Return exactly the lines of the records below, starting at the line that contains "The target is" and ending at the line that contains "The two are", with both of those lines kept.

-- Opening Marker --

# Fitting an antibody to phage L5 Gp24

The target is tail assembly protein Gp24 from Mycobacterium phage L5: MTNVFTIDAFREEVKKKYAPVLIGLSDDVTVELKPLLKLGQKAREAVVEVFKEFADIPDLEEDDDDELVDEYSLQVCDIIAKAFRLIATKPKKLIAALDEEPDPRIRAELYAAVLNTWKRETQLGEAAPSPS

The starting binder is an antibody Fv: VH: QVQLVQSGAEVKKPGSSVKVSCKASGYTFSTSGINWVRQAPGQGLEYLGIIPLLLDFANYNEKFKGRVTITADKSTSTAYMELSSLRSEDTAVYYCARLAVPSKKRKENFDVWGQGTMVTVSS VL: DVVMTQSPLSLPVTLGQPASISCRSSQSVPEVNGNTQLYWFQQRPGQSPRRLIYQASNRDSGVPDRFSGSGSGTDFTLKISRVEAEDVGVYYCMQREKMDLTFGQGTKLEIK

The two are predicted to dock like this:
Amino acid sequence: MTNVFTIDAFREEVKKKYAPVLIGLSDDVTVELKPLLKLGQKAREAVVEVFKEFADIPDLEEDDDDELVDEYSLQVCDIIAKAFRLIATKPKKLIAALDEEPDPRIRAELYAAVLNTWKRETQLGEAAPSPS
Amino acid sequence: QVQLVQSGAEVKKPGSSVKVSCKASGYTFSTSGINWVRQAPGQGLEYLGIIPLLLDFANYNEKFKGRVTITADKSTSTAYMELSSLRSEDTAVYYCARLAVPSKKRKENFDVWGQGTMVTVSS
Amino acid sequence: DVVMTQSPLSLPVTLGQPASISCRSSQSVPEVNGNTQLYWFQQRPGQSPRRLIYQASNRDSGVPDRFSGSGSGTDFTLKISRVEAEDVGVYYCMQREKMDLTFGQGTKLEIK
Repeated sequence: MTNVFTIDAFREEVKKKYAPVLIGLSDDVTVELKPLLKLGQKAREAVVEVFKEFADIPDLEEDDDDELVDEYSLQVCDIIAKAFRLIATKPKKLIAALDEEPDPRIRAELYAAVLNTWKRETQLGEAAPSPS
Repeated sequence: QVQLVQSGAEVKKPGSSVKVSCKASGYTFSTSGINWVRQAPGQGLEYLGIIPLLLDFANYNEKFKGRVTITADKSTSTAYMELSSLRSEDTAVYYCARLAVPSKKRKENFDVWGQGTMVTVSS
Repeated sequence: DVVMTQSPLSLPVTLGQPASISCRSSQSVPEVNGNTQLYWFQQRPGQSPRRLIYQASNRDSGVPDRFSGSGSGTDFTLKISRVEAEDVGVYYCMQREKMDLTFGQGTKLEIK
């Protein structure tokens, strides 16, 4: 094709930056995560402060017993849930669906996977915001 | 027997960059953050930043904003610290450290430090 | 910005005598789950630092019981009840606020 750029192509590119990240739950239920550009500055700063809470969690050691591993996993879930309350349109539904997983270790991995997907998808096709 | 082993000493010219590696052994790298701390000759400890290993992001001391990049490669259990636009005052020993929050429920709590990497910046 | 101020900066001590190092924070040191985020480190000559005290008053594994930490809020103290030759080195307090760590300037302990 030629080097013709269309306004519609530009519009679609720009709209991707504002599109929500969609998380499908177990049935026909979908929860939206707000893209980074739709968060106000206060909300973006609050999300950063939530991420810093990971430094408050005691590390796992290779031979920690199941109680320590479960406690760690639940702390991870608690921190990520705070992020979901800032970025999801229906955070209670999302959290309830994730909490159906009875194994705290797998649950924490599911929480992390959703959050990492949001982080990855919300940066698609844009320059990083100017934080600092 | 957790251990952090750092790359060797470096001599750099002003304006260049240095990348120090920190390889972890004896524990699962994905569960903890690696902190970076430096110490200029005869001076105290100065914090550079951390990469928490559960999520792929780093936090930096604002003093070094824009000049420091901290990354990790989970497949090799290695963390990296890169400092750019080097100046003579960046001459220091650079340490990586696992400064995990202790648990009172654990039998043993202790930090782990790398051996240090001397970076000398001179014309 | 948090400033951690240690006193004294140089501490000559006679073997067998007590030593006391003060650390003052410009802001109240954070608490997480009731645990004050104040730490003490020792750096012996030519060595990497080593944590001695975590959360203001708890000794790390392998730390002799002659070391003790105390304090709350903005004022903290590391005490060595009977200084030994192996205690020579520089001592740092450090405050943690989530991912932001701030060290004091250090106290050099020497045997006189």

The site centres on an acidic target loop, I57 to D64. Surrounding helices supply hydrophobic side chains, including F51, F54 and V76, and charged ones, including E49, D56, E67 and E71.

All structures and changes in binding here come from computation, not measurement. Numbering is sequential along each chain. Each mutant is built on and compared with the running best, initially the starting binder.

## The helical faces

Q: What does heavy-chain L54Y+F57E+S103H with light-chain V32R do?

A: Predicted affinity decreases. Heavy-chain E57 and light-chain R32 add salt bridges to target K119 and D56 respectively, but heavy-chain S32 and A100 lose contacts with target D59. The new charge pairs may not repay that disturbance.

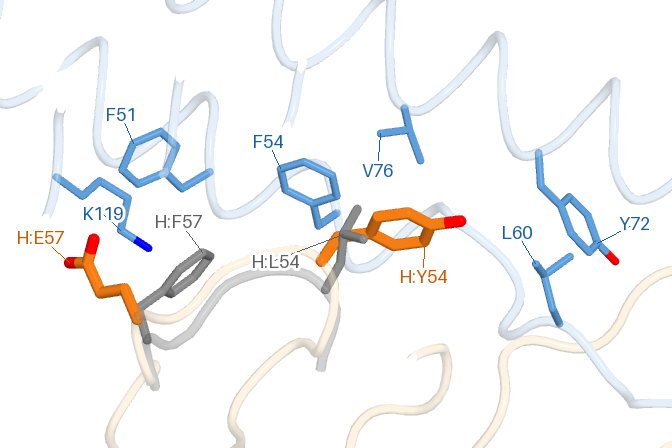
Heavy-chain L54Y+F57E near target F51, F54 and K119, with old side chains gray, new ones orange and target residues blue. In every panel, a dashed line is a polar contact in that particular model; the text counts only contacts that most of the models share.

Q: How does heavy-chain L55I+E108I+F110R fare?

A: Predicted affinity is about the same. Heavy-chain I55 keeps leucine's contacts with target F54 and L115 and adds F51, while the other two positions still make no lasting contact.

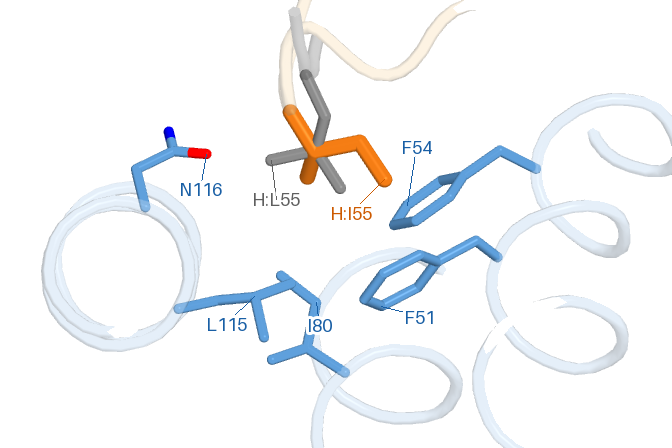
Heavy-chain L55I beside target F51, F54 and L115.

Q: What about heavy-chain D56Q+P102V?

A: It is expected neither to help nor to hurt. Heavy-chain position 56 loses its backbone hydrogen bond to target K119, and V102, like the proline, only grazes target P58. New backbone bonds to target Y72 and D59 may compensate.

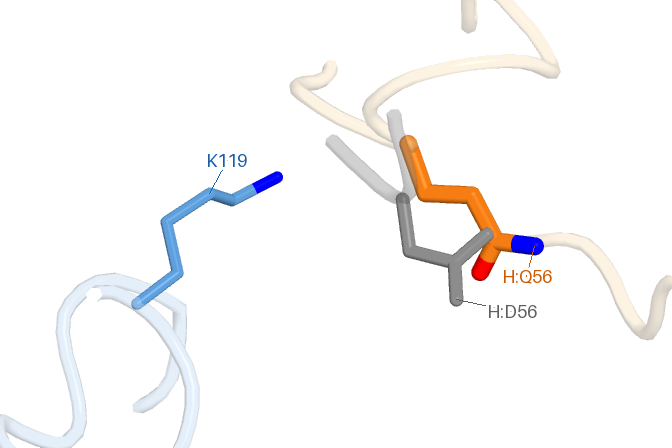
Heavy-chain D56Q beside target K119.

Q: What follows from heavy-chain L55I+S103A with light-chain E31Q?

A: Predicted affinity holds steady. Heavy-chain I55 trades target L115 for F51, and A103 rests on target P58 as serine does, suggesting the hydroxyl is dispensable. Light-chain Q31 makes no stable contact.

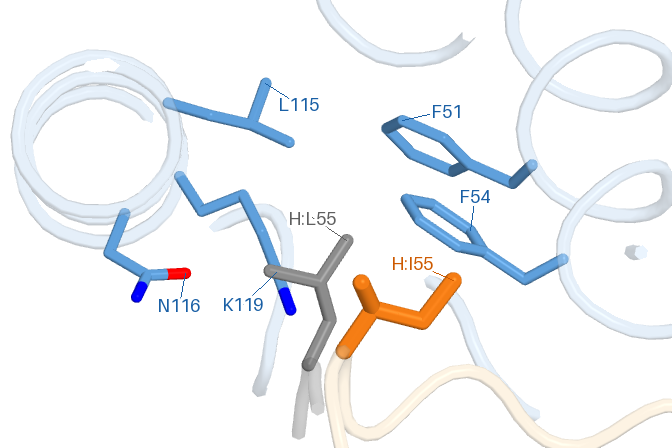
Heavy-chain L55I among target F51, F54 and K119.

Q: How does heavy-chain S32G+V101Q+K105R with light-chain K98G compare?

-- Closing Marker --

(EXERCISE RESPONSE):
The target is tail assembly protein Gp24 from Mycobacterium phage L5: MTNVFTIDAFREEVKKKYAPVLIGLSDDVTVELKPLLKLGQKAREAVVEVFKEFADIPDLEEDDDDELVDEYSLQVCDIIAKAFRLIATKPKKLIAALDEEPDPRIRAELYAAVLNTWKRETQLGEAAPSPS

The starting binder is an antibody Fv: VH: QVQLVQSGAEVKKPGSSVKVSCKASGYTFSTSGINWVRQAPGQGLEYLGIIPLLLDFANYNEKFKGRVTITADKSTSTAYMELSSLRSEDTAVYYCARLAVPSKKRKENFDVWGQGTMVTVSS VL: DVVMTQSPLSLPVTLGQPASISCRSSQSVPEVNGNTQLYWFQQRPGQSPRRLIYQASNRDSGVPDRFSGSGSGTDFTLKISRVEAEDVGVYYCMQREKMDLTFGQGTKLEIK

The two are predicted to dock like this:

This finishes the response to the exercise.